M. Pascal HENRY : Après trois ans d’enquête sur le Front National, on ne sait plus si les menaces proviennent de M. Bernard Courcelle ou du Front National en général, de proches et d’" allumés ". Déterminer d’où provient la menace réelle est difficile.

M. le Président : Ces menaces ont donc existé ?

M. Stéphane RAVION : Dans mes précédentes enquêtes sur le Front National, oui. J’ai été fiché. J’avais par exemple révélé l’histoire de la bibliothèque d’Orange liée avec des néo-nazis allemands, les héritages Le Pen, les salaires, Ecotec, à savoir les loyers des Le Pen payés par une société bidon. J’ai eu alors beaucoup de problèmes. On m’a envoyé une bombe lacrymogène dans le visage un soir alors que je rentrais chez moi, on m’a un peu frictionné les côtes. Et M. Samuel Maréchal, gendre de M. Jean-Marie Le Pen, a fini par me dire : " Ecoute, Ravion, je ne pourrai plus assurer ta sécurité sur les lieux du Front National. " J’aurais alors pris un mauvais coup. J’en ai parlé avec M. Michel Soudais à l’époque et j’ai préféré ne plus fréquenter les lieux de rassemblement du Front National. Vous comprendrez pourquoi.

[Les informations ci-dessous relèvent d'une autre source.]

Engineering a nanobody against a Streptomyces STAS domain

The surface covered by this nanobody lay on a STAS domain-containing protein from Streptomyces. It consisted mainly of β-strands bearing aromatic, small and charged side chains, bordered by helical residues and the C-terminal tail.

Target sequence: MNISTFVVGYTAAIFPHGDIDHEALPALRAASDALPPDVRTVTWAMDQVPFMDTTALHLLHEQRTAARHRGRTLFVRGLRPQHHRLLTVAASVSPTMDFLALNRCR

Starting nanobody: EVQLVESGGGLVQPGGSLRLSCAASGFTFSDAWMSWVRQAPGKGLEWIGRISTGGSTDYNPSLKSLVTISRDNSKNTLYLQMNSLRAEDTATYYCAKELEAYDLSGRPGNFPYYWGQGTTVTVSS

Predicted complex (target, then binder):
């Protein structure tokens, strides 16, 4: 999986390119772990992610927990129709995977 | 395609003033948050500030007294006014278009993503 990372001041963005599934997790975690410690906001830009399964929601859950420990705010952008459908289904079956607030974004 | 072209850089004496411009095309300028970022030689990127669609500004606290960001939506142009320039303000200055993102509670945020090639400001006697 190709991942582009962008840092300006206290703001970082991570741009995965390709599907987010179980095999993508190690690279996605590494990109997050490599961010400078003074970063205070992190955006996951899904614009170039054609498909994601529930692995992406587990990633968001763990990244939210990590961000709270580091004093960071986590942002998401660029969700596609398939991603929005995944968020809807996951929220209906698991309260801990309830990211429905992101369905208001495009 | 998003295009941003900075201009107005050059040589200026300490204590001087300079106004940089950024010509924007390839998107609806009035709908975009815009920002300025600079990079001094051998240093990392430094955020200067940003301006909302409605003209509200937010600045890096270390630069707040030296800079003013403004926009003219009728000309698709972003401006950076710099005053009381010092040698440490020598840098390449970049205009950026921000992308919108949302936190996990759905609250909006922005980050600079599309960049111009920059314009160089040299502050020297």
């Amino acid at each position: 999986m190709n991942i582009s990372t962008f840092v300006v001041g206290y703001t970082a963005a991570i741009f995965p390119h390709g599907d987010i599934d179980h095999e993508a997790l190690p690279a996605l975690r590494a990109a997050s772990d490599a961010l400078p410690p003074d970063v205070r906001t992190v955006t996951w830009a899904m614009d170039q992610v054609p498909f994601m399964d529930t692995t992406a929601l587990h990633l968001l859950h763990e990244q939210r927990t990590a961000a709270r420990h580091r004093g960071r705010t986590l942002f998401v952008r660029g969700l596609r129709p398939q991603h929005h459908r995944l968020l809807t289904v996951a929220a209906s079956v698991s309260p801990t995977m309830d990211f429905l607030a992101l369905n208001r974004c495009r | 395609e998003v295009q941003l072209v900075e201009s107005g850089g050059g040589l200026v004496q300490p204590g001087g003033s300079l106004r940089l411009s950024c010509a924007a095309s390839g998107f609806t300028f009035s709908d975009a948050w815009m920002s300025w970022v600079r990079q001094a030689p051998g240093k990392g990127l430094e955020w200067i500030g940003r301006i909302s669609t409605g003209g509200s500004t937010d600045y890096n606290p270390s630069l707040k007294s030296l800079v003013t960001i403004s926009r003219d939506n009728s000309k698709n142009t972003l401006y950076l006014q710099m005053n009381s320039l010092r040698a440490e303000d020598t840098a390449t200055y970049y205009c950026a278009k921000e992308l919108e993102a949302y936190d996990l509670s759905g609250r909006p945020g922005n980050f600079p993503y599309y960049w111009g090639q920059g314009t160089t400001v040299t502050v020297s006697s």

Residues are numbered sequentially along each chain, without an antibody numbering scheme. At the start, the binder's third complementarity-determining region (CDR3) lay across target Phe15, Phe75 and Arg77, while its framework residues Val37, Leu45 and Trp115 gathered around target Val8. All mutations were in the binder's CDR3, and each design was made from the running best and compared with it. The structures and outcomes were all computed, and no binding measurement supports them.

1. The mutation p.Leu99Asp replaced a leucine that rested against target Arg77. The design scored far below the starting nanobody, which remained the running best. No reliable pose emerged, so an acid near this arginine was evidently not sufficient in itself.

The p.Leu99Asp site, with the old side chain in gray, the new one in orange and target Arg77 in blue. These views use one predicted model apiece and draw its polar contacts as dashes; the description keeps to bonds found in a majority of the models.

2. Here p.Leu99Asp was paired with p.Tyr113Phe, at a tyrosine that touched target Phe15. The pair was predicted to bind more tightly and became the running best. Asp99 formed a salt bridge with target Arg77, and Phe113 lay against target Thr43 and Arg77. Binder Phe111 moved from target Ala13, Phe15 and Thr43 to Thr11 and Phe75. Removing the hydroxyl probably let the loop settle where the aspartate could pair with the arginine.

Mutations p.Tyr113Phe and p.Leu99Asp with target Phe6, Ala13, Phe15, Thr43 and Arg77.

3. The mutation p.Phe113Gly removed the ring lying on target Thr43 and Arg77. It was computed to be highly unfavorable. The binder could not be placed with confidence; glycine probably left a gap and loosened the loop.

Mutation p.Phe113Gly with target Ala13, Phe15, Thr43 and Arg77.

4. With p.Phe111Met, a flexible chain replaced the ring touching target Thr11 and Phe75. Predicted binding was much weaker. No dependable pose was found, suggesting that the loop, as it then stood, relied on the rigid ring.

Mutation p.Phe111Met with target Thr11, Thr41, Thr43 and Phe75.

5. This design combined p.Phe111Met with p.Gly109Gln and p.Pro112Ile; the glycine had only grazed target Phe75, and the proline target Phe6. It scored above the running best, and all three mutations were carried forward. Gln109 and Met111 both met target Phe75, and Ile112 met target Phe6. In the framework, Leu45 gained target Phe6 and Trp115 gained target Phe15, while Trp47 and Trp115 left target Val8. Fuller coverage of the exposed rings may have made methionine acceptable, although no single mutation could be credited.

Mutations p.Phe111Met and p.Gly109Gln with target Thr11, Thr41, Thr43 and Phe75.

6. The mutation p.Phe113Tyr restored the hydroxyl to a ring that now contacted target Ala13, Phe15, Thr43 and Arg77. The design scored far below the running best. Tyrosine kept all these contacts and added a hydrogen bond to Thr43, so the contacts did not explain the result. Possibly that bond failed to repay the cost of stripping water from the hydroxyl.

M. le Président : L’affaire tchétchène nous intéressait. Nous avons cru comprendre que vous confirmiez les liens avec la DPSD...

M. Pascal HENRY : La personne que M. Stéphane Ravion et moi-même avons rencontrée venait juste de démissionner de la DPSD. Elle a monté depuis une société de sécurité. C’est une personne qui, politiquement, n’est pas très marquée. Elle nous a très clairement déclaré qu’elle était chargée de cadrer Courcelle lorsqu’il était à la DPSD.

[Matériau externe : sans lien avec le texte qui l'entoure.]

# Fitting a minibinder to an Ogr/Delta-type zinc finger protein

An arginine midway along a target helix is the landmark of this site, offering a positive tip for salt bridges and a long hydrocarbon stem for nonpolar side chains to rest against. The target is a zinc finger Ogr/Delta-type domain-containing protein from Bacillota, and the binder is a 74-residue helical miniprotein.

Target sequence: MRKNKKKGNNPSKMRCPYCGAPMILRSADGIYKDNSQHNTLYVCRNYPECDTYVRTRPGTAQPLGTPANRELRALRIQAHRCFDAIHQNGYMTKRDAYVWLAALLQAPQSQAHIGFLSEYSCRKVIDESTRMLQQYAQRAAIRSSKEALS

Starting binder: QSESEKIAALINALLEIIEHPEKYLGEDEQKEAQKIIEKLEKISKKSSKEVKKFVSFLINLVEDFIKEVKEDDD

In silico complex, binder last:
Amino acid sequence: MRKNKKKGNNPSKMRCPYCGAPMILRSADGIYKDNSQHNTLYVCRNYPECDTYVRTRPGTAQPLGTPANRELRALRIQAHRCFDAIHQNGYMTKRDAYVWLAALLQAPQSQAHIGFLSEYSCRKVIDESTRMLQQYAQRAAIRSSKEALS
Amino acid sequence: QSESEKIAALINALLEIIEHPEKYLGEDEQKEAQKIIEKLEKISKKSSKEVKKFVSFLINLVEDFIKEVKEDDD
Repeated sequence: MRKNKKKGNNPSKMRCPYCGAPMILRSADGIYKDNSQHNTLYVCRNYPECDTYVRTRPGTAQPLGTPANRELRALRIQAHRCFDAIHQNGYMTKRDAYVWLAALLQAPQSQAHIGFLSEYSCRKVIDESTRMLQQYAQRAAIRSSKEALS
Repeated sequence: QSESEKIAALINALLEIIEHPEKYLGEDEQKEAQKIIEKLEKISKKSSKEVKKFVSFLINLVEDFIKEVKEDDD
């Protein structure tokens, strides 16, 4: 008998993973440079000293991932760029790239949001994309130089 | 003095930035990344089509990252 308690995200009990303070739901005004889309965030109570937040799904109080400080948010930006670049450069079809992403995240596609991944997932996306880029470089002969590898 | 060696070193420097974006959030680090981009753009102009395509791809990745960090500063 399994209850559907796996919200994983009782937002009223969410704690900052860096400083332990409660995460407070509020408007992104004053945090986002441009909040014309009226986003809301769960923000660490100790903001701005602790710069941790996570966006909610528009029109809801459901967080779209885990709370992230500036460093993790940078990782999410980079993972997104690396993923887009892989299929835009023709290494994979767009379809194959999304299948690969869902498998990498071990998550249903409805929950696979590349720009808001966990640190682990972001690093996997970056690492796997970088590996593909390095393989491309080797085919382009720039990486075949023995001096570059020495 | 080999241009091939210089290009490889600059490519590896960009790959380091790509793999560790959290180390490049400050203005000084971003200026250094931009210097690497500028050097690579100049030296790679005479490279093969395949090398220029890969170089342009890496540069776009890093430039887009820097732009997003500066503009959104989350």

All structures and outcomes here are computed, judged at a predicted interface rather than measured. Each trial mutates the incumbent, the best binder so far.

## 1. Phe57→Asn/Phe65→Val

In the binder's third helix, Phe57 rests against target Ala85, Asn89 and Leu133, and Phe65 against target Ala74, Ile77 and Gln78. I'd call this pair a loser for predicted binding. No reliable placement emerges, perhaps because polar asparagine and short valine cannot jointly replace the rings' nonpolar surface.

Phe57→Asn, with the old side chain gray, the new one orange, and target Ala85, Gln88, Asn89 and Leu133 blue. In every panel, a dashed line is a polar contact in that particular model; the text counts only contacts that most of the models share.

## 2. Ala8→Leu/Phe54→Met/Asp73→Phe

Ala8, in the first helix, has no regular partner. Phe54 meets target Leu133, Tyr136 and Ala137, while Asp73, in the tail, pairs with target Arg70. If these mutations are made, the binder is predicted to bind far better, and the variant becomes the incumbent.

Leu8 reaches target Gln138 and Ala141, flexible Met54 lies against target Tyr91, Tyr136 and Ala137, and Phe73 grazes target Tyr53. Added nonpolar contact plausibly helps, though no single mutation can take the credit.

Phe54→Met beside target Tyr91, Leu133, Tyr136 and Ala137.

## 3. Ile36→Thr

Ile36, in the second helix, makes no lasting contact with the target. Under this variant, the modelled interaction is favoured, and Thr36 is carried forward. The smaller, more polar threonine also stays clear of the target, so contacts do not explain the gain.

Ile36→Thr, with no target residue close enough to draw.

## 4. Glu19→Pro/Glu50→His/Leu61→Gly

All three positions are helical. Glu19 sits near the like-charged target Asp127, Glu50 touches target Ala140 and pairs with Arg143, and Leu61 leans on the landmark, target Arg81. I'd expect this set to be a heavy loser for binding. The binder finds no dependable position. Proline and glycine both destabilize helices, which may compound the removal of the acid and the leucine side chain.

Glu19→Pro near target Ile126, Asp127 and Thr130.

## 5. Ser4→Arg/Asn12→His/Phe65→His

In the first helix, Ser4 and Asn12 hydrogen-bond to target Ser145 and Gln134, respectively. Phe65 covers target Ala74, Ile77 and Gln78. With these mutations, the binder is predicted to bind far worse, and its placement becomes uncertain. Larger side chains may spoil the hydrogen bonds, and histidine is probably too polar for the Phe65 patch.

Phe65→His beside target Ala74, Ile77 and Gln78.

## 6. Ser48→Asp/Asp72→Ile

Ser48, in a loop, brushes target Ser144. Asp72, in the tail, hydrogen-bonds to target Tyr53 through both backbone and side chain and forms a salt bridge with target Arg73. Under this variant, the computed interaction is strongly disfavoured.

M. Stéphane RAVION : Elle nous a dit : " On a un peu peur de M. Bernard Courcelle. C’est quelqu’un d’impulsif et on craint qu’il ne fasse des bêtises. " Il fallait donc cadrer M. Bernard Courcelle et son opération d’infiltration.

M. le Président : Puisque vous avez suivi le Front National pendant trois ans, avez-vous des éléments sur le DPS ?

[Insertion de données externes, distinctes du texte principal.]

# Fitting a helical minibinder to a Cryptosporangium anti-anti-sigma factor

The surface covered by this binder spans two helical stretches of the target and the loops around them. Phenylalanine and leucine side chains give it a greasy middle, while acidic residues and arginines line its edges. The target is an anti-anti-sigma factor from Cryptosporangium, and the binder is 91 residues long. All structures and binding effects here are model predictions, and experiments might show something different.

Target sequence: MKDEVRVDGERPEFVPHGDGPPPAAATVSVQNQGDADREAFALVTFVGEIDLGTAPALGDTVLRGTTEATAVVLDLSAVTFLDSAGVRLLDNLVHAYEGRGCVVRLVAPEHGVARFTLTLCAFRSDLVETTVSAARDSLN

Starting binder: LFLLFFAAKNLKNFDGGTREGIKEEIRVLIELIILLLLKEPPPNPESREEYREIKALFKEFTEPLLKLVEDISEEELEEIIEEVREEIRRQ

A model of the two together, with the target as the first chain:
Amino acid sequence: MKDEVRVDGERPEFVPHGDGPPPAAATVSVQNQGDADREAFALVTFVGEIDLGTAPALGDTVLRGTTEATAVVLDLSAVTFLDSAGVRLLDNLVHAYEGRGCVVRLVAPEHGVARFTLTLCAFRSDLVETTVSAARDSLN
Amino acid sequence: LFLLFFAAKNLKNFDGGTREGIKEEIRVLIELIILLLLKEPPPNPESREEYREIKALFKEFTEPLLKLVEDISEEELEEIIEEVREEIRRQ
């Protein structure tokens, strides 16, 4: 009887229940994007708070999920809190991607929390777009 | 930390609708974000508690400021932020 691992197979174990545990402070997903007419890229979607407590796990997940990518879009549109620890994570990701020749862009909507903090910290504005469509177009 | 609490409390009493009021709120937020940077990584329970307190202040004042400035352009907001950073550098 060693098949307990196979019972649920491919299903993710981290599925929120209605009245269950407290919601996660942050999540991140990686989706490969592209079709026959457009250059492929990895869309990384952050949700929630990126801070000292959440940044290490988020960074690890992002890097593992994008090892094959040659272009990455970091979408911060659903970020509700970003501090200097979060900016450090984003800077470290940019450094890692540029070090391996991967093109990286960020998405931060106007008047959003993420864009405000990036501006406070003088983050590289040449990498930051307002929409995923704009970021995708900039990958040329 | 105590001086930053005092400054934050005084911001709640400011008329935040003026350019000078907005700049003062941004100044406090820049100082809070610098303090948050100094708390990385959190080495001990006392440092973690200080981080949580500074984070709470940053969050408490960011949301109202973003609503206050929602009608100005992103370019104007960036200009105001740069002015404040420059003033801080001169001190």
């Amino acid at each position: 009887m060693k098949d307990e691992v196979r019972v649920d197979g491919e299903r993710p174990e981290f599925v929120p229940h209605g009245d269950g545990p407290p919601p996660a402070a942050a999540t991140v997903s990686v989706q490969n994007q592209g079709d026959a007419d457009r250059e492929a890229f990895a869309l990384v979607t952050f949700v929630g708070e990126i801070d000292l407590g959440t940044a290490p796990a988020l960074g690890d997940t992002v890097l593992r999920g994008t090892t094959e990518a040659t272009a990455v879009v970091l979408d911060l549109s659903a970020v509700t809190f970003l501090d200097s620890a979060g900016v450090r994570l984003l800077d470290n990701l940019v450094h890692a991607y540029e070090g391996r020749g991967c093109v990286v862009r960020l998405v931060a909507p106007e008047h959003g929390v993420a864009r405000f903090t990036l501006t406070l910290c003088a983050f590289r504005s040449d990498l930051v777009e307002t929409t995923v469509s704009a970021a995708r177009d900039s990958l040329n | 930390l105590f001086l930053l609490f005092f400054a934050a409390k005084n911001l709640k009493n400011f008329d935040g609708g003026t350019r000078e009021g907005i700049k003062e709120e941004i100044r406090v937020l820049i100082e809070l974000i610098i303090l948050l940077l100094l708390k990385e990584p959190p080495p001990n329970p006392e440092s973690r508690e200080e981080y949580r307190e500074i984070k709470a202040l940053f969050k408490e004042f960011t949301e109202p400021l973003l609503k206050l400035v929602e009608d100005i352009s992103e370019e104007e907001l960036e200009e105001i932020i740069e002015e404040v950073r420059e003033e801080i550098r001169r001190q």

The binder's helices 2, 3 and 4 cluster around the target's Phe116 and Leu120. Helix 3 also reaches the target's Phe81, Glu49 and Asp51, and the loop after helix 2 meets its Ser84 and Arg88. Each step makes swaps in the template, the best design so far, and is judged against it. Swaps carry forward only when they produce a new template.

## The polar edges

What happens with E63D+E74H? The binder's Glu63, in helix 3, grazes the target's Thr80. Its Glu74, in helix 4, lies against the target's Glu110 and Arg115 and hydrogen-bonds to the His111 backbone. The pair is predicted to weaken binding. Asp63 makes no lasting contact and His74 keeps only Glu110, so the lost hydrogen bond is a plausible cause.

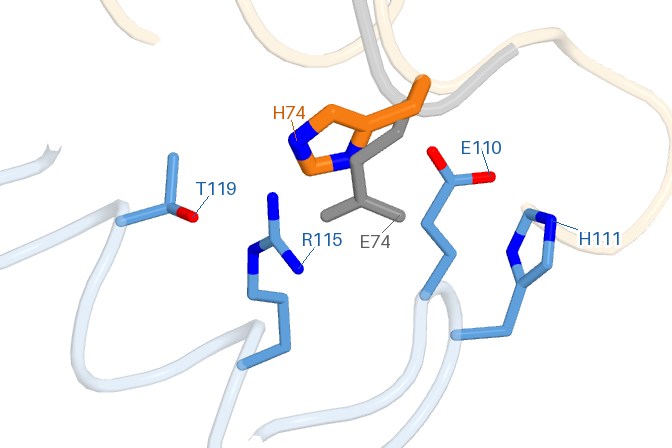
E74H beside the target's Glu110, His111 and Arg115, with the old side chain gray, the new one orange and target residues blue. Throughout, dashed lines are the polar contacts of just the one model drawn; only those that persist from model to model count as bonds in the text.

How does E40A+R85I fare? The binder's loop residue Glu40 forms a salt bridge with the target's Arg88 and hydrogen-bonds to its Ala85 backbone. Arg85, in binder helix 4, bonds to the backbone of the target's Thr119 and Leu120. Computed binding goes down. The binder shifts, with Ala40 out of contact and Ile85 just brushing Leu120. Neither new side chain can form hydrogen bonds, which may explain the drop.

M. Stéphane RAVION : J’ai été un des premiers à parler des unités mobiles d’intervention (UMI). Au DPS, trois ou quatre personnes sont prêtes à le confirmer si vous arrivez à les coincer. Les membres des UMI portent un badge DPS avec écrit, au revers, " UMI ". Ils portent un casque, des habits de CRS, une matraque pour assurer le service d’ordre. En cas de problème, s’ils sont pris, la carte UMI doit être jetée. Ils ne doivent jamais dire avoir appartenu à un service d’ordre. C’est un système hors la loi, une milice secrète privée.

M. Robert GAÏA : Quelles autres preuves avez-vous ?

M. Stéphane RAVION : Les UMI figurent bien dans des papiers des services.

M. Robert GAÏA : Existe-t-il un vademecum, un manuel de formation ou une doctrine d’emploi pour le DPS ?

M. Stéphane RAVION : Non. Par contre, on nous a expliqué par le menu comment devait agir un bon garde des UMI.

M. Robert GAÏA : Aucun document n’a donc circulé sur ce sujet ?

M. Stéphane RAVION : Non.

Il est à noter que le sigle UMI était écrit au stylo à bille sur le badge que j’ai conservé.

Lorsque nous nous sommes rendus à Strasbourg pour Le Vrai Journal, nous avons vu trois membres casqués du DPS. Cela faisait penser aux événements de Montceau-les-Mines. Les personnes qui forment cette milice sont habillées comme des CRS, elles ont le goût des CRS, mais ce ne sont pas des CRS ! C’est une milice !

M. le Président : Messieurs, nous vous remercions.